Here's the description of pg_find_plans from its documentation:
pg_find_plans is written in PL/Python and PL/PgSQL. It is intended to provide users with a better way to ask questions like "what are the execution costs of all plans tracked since last statistics reset that involve a sequential scan against mytable, and have more than 2 joins?". That might be written as:mydb=# select join_count(json_plan), p.* from pg_stat_plans p join stored_plans sp on (p.userid=sp.userid and p.dbid=sp.dbid and p.planid=sp.planid) where from_our_database and join_count(json_plan) > 2 and contains_node(json_plan, 'Seq Scan', 'mytable'); order by 1 desc nulls last;Users should have a high degree of confidence that their queries on plan's structure are free of detectable errors, and pg_find_plans ensures this by carefully sanitising user input. For example, if the node of interest was specified as 'seq scan' above, the query would raise an error - to do any less might result in a false sense of security about the actual costs of plans that sequentially scan the tablemytable, since the implementation might then naively ignore sequential scan nodes, as a case-sensitive comparison is used internally. In general, making the interface hard to use incorrectly is even more important than making it easy to use correctly.Strictly speaking, pg_find_plans is nothing more than a simple set of functions for storing JSON explain texts of plans that appear as pg_stat_plans entries into a dedicated table, and subsequently parsing those plans to answer interesting questions using SQL. However, pg_find_plans is a module that is likely to make pg_stat_plans much more useful than it might otherwise be. pg_find_plans is by no means feature complete or especially polished. The author's ambitions for the tool are described under "limitations" below.

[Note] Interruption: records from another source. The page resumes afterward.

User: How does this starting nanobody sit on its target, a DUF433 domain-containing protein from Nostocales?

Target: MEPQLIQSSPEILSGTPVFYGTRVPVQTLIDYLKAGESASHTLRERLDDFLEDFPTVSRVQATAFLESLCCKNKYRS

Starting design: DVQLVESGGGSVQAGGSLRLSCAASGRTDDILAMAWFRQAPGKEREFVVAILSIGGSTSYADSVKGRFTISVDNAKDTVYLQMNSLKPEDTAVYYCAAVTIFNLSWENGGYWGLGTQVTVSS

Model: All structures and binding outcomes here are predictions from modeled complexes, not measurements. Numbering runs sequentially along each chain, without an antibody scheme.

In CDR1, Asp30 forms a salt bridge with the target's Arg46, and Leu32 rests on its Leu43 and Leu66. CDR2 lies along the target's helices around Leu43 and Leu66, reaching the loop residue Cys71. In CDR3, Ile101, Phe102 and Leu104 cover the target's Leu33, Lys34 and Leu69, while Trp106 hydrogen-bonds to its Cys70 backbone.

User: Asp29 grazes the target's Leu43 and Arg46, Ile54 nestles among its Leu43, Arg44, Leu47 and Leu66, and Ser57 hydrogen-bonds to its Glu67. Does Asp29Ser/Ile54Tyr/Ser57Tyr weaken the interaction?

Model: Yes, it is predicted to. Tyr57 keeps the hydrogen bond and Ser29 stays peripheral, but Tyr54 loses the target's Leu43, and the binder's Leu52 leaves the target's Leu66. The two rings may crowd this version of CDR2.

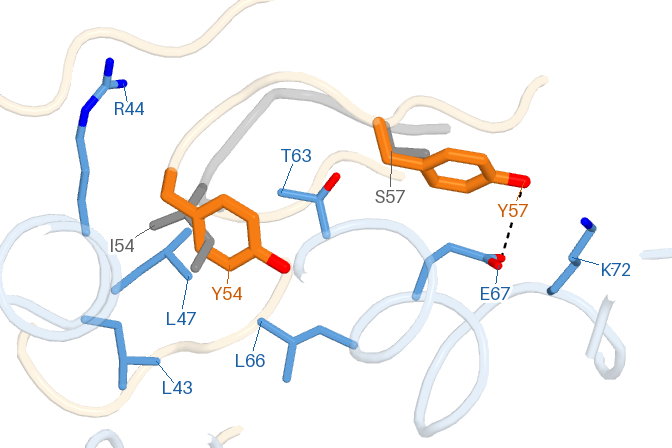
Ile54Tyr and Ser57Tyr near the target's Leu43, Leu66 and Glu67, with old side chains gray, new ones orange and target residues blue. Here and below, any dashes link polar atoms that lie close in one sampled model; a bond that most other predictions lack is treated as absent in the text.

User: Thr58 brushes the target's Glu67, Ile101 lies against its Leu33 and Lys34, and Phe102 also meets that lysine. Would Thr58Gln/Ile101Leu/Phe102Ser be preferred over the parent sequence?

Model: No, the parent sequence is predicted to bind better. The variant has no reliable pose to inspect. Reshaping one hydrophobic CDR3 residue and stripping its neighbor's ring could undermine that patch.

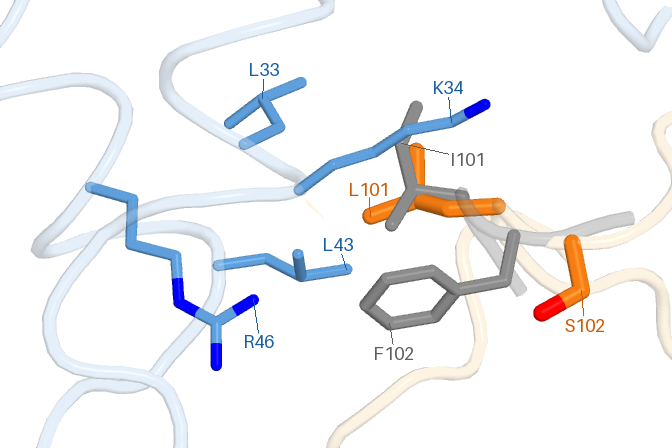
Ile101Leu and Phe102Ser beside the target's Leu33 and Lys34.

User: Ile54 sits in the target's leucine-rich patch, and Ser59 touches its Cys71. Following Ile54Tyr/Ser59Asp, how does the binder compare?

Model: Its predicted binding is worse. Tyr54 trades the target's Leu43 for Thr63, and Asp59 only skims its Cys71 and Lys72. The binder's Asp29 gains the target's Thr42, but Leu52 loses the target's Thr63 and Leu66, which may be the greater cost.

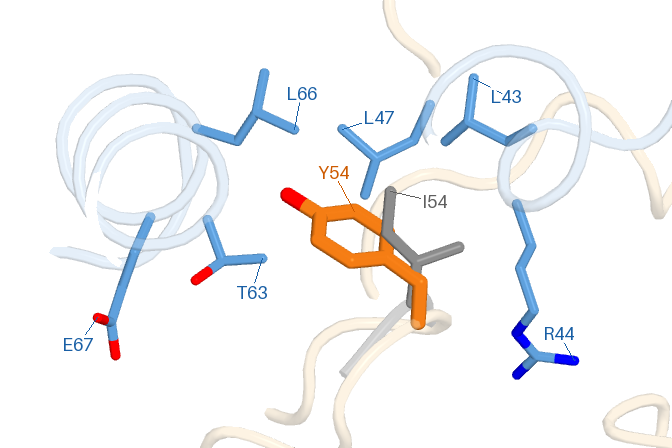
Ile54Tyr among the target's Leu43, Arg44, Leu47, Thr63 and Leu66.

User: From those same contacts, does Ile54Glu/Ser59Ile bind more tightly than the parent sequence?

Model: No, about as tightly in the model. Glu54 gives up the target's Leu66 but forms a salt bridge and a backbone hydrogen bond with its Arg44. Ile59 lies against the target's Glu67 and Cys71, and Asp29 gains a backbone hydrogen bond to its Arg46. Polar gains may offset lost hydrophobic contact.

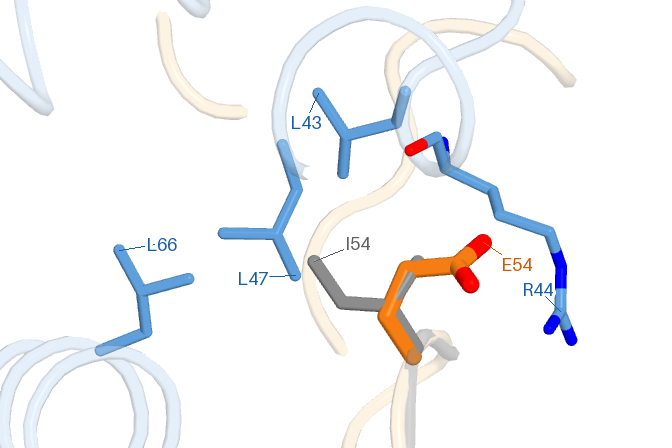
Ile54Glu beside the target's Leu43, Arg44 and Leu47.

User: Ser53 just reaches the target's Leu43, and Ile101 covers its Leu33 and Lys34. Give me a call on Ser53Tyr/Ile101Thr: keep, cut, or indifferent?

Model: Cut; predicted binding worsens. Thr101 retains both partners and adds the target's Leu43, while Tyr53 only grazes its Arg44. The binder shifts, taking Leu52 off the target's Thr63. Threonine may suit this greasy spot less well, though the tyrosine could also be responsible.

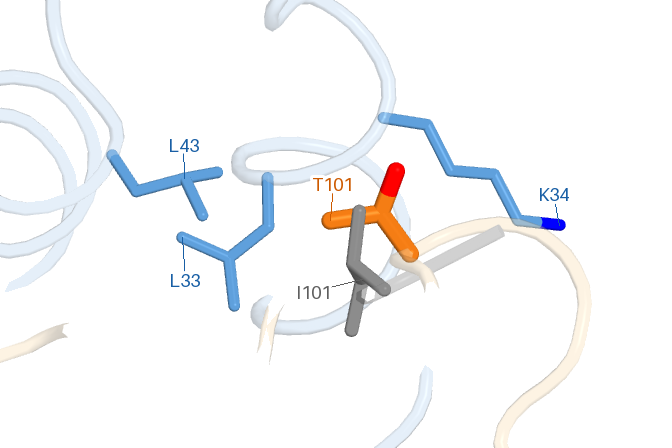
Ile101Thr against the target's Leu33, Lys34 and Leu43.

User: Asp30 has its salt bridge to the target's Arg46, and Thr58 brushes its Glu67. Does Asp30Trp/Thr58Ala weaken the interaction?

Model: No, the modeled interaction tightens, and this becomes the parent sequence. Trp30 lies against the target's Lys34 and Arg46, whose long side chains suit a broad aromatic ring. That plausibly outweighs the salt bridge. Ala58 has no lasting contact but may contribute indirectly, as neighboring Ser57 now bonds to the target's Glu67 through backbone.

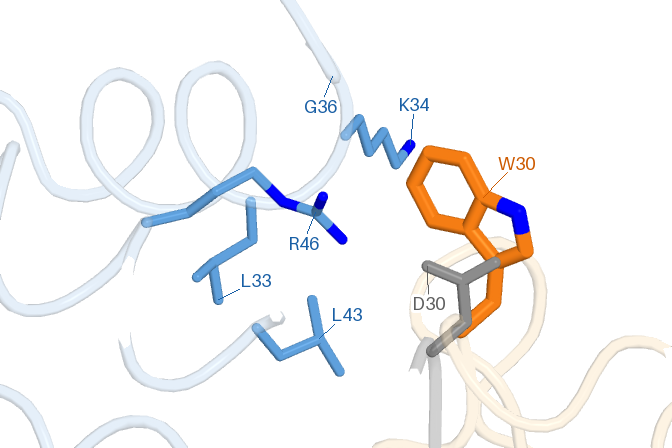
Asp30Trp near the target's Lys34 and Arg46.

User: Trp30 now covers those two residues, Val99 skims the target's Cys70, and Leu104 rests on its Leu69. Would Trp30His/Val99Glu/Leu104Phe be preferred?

pg_find_plans is distributed with pg_stat_plans, version 1.0 beta 3, as a submodule. I'm reasonably confident that there will be a stable release of pg_stat_plans soon.
While there are some problems with using a query text as a proxy for a plan that was once produced by that query text, these cases are handled reasonably well, though the "limitations" section of the pg_find_plans documentation should be understood by users. Still, pg_find_plans exists mostly to "test the waters" for a better-principled implementation. It remains to be seen just how much demand there is for this kind of functionality.
I must say that working on this gave me a new-found appreciation for JSON as a data-interchange format - it dawned on me just why some people consider the Postgres 9.2 JSON datatype so compelling a feature. The last time I needed to write some code that used a lowest common denominator interchange format, that format was the ludicrously verbose XML. Having a format that maps almost perfectly onto scripting language data structures cut down on the amount of boilerplate required considerably. JSON interacts well with Python's dynamic, strong typing, because a piece of JSON data almost looks like a declaration of a nested Python data structure, and can be fairly easily made to be manipulated as one too.